Early life history traits (ELHTs) are key to understand recruitment patterns in marine animals. However, for reef fishes, studies on ELHTs are mainly focused on tropical systems and little is known for temperate reefs. In this study we used SMURFs (Standard Monitoring Units for the Recruitment of Reef Fishes) to collect fish in a temperate rocky reef system (Arrábida Marine Park, Portugal) on a weekly basis for three months during the recruitment period. Six sub-surface SMURFs sampled 2490 Atlantic horse mackerel (Trachurus trachurus) postlarvae and juveniles. Sagittal and lapilli otoliths were extracted from a subsample of 296 fish and ELHTs, such as size and age at settlement, growth rate and age at first secondary growth formation were examined. Additionally, we tested three growth curves and selected the best suited to back-calculate the hatching pattern based on the lengths of all sampled fish. Standard length ranged from 6.13 mm to 48.56 mm and subsampled fish were aged between 19 days to 44 days. Age and size at settlement were estimated between 19 days and 36 days for individuals of 6.13 mm and 24.95 mm, respectively. Otolith shape changed clearly with increasing age and, on average, secondary growth started to form on day 33 (±3 days). Age/length relationship was well described by a Gompertz growth model which was used to back-calculate hatching dates. Four distinct hatching cohorts were identified with fish of the earliest cohort showing a faster body and otolith growth. This study indicates that the nearshore environment might have an important role in the early growth, development and hence recruitment of Atlantic horse mackerel.
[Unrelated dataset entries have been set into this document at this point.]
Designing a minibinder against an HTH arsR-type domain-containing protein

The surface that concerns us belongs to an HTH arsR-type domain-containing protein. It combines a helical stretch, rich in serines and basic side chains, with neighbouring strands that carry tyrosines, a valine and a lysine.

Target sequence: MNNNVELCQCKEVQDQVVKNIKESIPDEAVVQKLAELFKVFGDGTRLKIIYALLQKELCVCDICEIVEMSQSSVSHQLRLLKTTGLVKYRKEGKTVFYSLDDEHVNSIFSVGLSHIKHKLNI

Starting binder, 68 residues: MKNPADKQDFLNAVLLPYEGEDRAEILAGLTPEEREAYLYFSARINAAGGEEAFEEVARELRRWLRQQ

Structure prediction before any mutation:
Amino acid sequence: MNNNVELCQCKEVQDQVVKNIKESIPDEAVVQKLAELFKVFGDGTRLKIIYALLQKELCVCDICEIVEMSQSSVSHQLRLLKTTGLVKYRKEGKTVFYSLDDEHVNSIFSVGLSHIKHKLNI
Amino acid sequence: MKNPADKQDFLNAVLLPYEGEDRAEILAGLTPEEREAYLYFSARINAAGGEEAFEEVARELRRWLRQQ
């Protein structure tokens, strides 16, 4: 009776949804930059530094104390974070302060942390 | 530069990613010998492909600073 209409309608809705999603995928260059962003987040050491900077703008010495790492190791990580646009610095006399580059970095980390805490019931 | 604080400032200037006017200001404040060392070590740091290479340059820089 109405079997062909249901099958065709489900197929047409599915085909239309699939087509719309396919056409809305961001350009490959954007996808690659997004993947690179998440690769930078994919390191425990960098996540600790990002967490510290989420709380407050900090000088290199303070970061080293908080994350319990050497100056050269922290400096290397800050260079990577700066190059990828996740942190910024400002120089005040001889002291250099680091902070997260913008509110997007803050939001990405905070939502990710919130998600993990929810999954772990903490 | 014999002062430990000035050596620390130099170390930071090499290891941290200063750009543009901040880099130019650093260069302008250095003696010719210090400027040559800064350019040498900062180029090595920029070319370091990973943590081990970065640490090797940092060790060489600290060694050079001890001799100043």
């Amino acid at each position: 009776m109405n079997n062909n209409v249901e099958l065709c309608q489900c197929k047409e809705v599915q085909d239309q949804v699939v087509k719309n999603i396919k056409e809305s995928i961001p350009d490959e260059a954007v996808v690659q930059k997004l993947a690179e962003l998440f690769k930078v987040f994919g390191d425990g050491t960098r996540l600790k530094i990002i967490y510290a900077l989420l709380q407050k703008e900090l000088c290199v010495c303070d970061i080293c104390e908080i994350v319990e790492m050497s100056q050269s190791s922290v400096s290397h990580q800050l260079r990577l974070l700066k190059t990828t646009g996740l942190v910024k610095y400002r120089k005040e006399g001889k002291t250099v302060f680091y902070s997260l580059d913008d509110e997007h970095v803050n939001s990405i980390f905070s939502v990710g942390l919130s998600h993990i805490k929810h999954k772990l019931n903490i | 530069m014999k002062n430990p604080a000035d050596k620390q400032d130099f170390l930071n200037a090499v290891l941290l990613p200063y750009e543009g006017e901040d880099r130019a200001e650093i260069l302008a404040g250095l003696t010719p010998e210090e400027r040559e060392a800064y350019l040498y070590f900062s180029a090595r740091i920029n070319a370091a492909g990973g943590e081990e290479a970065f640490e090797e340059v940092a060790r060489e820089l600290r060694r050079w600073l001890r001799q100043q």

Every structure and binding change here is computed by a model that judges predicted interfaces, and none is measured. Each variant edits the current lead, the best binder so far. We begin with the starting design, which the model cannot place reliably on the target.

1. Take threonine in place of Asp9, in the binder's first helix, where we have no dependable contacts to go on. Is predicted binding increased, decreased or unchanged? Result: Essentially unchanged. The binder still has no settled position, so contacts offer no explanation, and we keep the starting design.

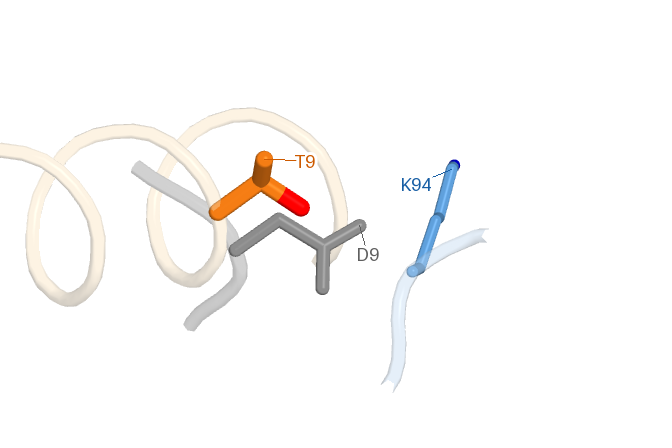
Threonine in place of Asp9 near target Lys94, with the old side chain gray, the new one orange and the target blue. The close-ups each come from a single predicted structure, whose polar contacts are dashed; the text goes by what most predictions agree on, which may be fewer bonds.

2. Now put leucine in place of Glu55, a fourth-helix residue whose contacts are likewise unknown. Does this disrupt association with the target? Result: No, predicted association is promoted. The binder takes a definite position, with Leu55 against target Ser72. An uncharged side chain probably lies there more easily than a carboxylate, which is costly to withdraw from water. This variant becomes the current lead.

Information on the early life history of Atlantic horse mackerel is key to understand recruitment processes for this economically and biologically important species.

High interannual variability in connectivity and genetic pool of a temperate clingfish matches oceanographic transport predictions

Adults of most marine benthic and demersal fish are site-attached, with the dispersal of their larval stages ensuring connectivity among populations. In this study we aimed to infer spatial and temporal variation in population connectivity and dispersal of a marine fish species, using genetic tools and comparing these with oceanographic transport. We focused on an intertidal rocky reef fish species, the shore clingfish Lepadogaster lepadogaster, along the southwest Iberian Peninsula, in 2011 and 2012. We predicted high levels of self-recruitment and distinct populations, due to short pelagic larval duration and because all its developmental stages have previously been found near adult habitats. Genetic analyses based on microsatellites countered our prediction and a biophysical dispersal model showed that oceanographic transport was a good explanation for the patterns observed. Adult sub-populations separated by up to 300 km of coastline displayed no genetic differentiation, revealing a single connected population with larvae potentially dispersing long distances over hundreds of km. Despite this, parentage analysis performed on recruits from one focal site within the Marine Park of Arrábida (Portugal), revealed self-recruitment levels of 2.5% and 7.7% in 2011 and 2012, respectively, suggesting that both long- and short-distance dispersal play an important role in the replenishment of these populations. Population differentiation and patterns of dispersal, which were highly variable between years, could be linked to the variability inherent in local oceanographic processes. Overall, our measures of connectivity based on genetic and oceanographic data highlight the relevance of long-distance dispersal in determining the degree of connectivity, even in species with short pelagic larval durations.